A Southern California trader said the market Wednesday was pretty quiet. “The cold weather out here has come off a bit and it looks like power generation is down, so spot prices should drift lower accordingly,” he said. “Right now it is not cold enough to run your heater but not hot enough to run your air conditioner, so we are having some real nice Southern California weather, which results in reduced demand.”

Looking at the storage report Thursday for the week ended March 2, the trader said people are still talking about a draw between 90 Bcf and 105 Bcf. “Nobody is too damn excited one way or the other,” he said. “It depends on how heavily people wanted to pull down storage last week as opposed to trying to roll it. We are still above the five-year average, so I think we’re pretty safe for the remainder of the withdrawal season.”

One week after falling below the 200 Bcf withdrawal level, some within the industry believe Thursday’s Energy Information Administration (EIA) storage report will reveal a sub-100 Bcf pull. A Reuters survey of 22 industry players produced a range of expectations from 94 Bcf to 124 Bcf and a median drawdown estimate of 102 Bcf. The number revealed Thursday morning will be compared with last year’s 97 Bcf withdrawal for the week and the five-year average pull of 117 Bcf.

According to Golden, CO-based Bentek Energy, the company’s Flow Model methodology indicates a withdrawal of 96 Bcf, bringing stocks 13.8% below the five year high — which occurred last year — and 14% above the five-year average.

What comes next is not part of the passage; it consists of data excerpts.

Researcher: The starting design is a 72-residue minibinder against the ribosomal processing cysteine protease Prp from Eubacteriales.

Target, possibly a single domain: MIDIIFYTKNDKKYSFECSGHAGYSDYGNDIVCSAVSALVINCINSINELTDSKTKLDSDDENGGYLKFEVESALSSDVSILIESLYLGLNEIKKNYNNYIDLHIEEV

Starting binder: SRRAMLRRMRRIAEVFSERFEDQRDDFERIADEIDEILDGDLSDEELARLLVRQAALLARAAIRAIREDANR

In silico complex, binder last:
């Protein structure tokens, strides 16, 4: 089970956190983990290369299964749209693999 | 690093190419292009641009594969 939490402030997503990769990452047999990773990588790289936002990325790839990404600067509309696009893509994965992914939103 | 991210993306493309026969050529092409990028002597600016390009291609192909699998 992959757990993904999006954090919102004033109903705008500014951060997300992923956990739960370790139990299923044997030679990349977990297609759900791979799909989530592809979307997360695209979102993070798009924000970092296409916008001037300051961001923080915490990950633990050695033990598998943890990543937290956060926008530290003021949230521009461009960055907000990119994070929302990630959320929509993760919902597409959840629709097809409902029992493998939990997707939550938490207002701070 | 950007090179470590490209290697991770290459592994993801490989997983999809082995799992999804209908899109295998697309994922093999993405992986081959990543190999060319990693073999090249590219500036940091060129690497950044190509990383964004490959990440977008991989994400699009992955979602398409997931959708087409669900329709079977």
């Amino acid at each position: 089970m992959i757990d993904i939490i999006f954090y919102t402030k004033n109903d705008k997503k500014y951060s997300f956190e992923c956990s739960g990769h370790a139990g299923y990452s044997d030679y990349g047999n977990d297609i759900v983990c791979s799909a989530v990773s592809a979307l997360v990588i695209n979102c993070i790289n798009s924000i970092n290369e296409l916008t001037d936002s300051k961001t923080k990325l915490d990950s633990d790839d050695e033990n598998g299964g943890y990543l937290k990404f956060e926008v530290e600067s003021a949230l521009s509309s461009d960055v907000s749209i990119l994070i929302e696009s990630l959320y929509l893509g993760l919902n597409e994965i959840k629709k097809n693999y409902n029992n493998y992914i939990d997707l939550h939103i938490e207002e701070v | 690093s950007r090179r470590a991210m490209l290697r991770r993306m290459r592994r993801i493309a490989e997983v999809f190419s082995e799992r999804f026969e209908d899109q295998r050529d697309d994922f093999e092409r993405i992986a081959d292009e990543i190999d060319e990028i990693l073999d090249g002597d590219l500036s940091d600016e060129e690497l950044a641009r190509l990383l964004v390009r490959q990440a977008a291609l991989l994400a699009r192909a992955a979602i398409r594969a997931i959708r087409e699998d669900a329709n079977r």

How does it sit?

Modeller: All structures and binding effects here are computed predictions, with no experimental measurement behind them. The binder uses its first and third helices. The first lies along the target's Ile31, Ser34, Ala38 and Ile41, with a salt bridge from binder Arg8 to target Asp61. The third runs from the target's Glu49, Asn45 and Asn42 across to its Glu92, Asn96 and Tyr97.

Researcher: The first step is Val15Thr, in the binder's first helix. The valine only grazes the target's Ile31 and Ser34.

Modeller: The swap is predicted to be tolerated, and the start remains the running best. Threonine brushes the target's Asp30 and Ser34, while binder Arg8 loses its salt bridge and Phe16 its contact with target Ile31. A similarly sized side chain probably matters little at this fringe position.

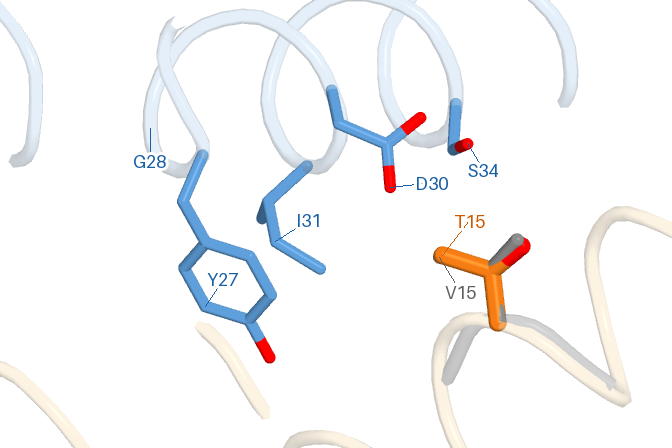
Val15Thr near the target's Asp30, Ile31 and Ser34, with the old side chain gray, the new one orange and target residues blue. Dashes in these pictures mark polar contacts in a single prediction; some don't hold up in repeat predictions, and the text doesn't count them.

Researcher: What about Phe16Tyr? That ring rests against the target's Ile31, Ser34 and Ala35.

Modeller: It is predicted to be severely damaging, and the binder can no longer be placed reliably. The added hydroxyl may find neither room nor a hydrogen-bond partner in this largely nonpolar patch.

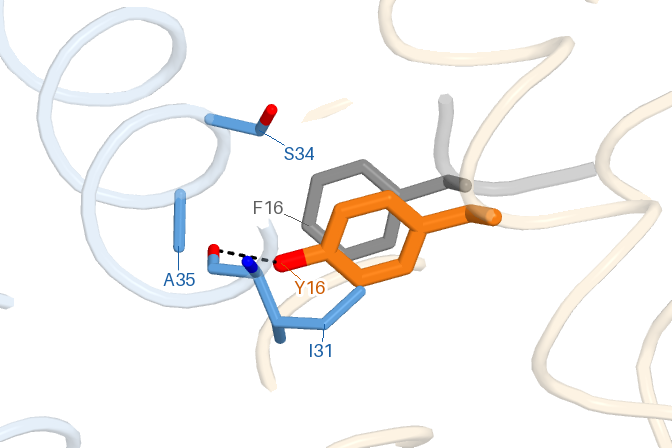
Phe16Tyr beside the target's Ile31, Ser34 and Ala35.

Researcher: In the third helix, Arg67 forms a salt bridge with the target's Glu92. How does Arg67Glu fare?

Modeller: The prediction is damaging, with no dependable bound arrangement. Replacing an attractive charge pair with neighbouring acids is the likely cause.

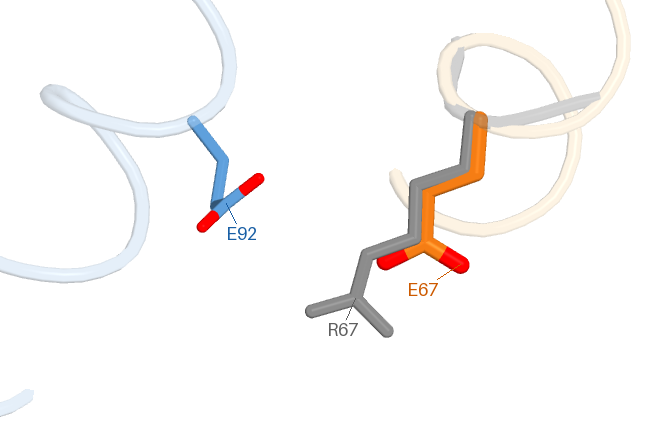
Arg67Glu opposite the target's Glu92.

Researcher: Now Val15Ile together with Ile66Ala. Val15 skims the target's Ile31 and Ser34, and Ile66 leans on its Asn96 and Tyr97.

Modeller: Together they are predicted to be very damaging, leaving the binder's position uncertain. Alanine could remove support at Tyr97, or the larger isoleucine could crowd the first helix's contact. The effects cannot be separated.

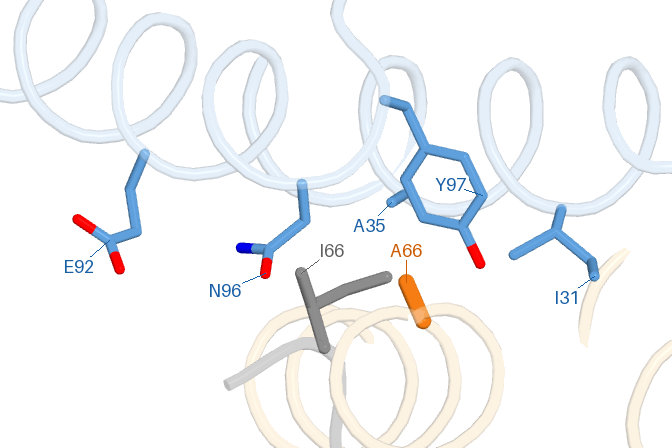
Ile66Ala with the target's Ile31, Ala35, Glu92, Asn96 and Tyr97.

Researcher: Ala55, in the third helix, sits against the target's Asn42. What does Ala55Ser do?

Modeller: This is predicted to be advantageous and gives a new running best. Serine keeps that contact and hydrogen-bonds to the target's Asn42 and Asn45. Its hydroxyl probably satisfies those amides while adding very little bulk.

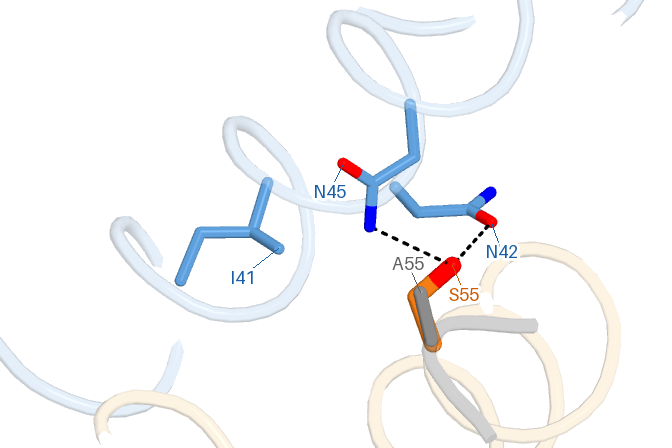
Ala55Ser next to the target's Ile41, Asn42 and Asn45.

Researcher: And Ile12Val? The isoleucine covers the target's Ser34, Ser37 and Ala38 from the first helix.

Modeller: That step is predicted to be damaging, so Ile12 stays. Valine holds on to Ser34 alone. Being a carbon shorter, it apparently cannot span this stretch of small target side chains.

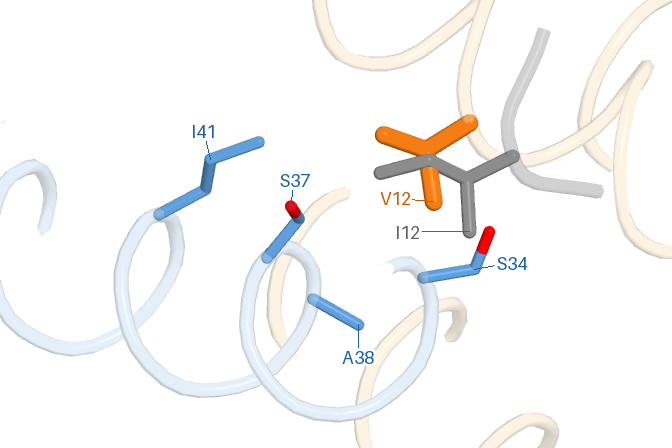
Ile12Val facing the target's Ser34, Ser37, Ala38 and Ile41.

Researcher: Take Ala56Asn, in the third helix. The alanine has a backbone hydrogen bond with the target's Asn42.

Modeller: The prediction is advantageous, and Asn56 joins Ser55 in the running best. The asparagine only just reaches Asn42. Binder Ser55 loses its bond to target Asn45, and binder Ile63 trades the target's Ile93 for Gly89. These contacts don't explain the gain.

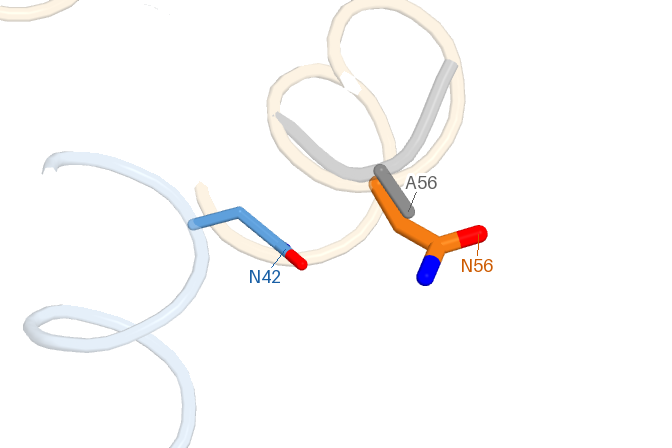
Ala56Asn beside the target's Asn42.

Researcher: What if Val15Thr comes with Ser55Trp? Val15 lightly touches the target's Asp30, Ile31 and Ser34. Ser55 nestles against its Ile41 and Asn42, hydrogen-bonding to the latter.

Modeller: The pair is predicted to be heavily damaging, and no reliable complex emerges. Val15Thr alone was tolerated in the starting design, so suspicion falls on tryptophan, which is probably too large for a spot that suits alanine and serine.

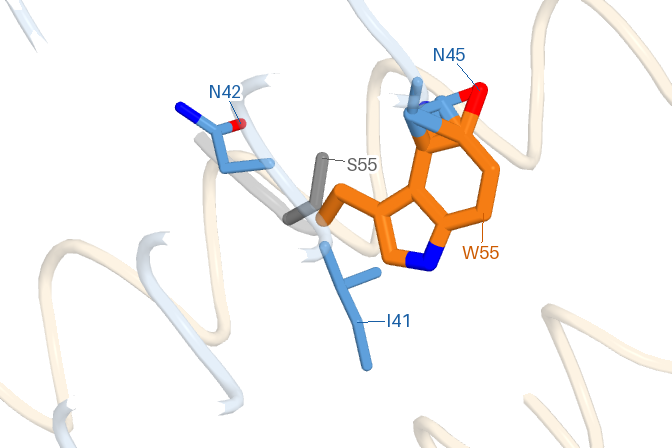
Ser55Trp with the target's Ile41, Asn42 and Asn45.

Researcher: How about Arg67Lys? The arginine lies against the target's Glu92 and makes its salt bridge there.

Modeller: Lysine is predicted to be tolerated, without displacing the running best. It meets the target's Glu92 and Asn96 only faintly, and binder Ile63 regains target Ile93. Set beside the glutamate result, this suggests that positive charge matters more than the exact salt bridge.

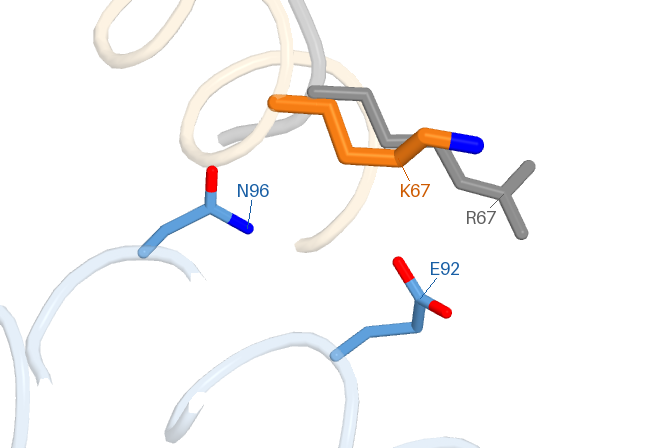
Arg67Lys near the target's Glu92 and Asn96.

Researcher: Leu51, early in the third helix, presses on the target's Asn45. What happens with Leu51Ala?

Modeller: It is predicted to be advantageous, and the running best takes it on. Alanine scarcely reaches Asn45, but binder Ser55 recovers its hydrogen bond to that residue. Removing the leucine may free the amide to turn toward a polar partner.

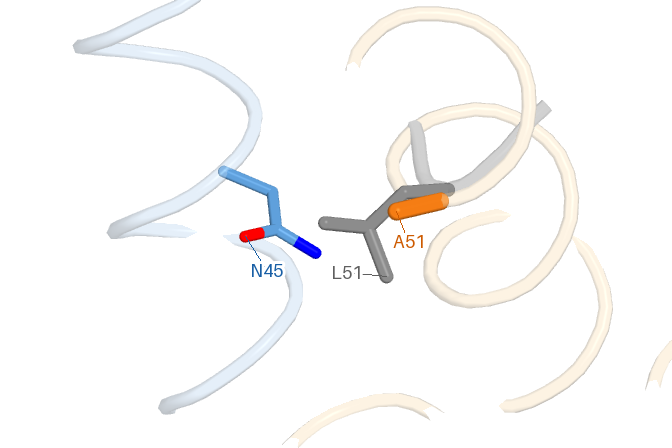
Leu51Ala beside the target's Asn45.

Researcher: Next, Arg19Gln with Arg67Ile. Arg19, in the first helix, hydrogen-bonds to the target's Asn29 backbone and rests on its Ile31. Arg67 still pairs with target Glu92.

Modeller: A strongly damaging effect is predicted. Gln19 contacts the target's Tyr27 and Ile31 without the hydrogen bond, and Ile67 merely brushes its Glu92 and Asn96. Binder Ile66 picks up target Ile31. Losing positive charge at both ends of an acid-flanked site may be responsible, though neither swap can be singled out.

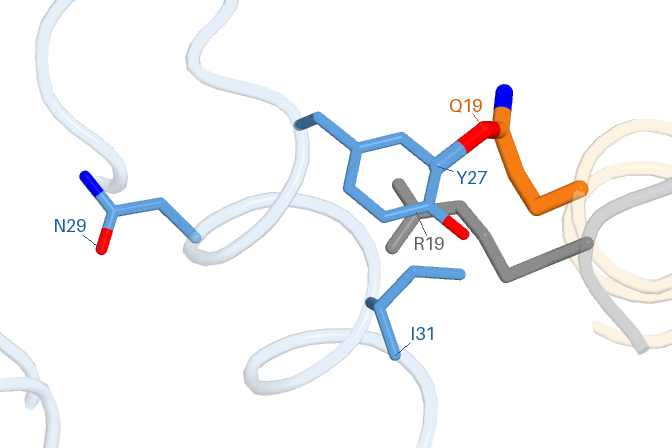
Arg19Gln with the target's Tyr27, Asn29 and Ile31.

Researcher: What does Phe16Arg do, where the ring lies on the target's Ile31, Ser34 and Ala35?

The company expects a 74 Bcf withdrawal from the East region, a 17 Bcf pull from the West region and a 5 Bcf subtraction from the Producing region. If a 96 Bcf withdrawal is realized, Bentek noted that the stock level of 1,637 Bcf would be 59 Bcf below the 1,696 Bcf level reached at the end of the 2006 withdrawal season on March 31.

However, by looking at other statistics, storage levels could still be quite comfortable following the last five storage reports of the withdrawal season. According to the EIA, the five-year average finish to the withdrawal season sits at 1,232 Bcf, while the minimum amount of gas in storage at the end of a withdrawal season over the last five years sits at 694 Bcf, which was recorded in 2003.

In addressing Thursday’s storage report, the Northeast marketer said he expect to see a withdrawal of 97 Bcf for the week and season-ending inventories at a “comfortable 1,400 Bcf.”

Bentek’s Daily Storage Range report indicated a range of withdrawal expectations from 88 to 104 Bcf with a midpoint of a 96 Bcf pull. Bentek’s Supply/Demand Balance view in its Weekly Market Recap published last Friday indicated a 90 Bcf withdrawal estimate.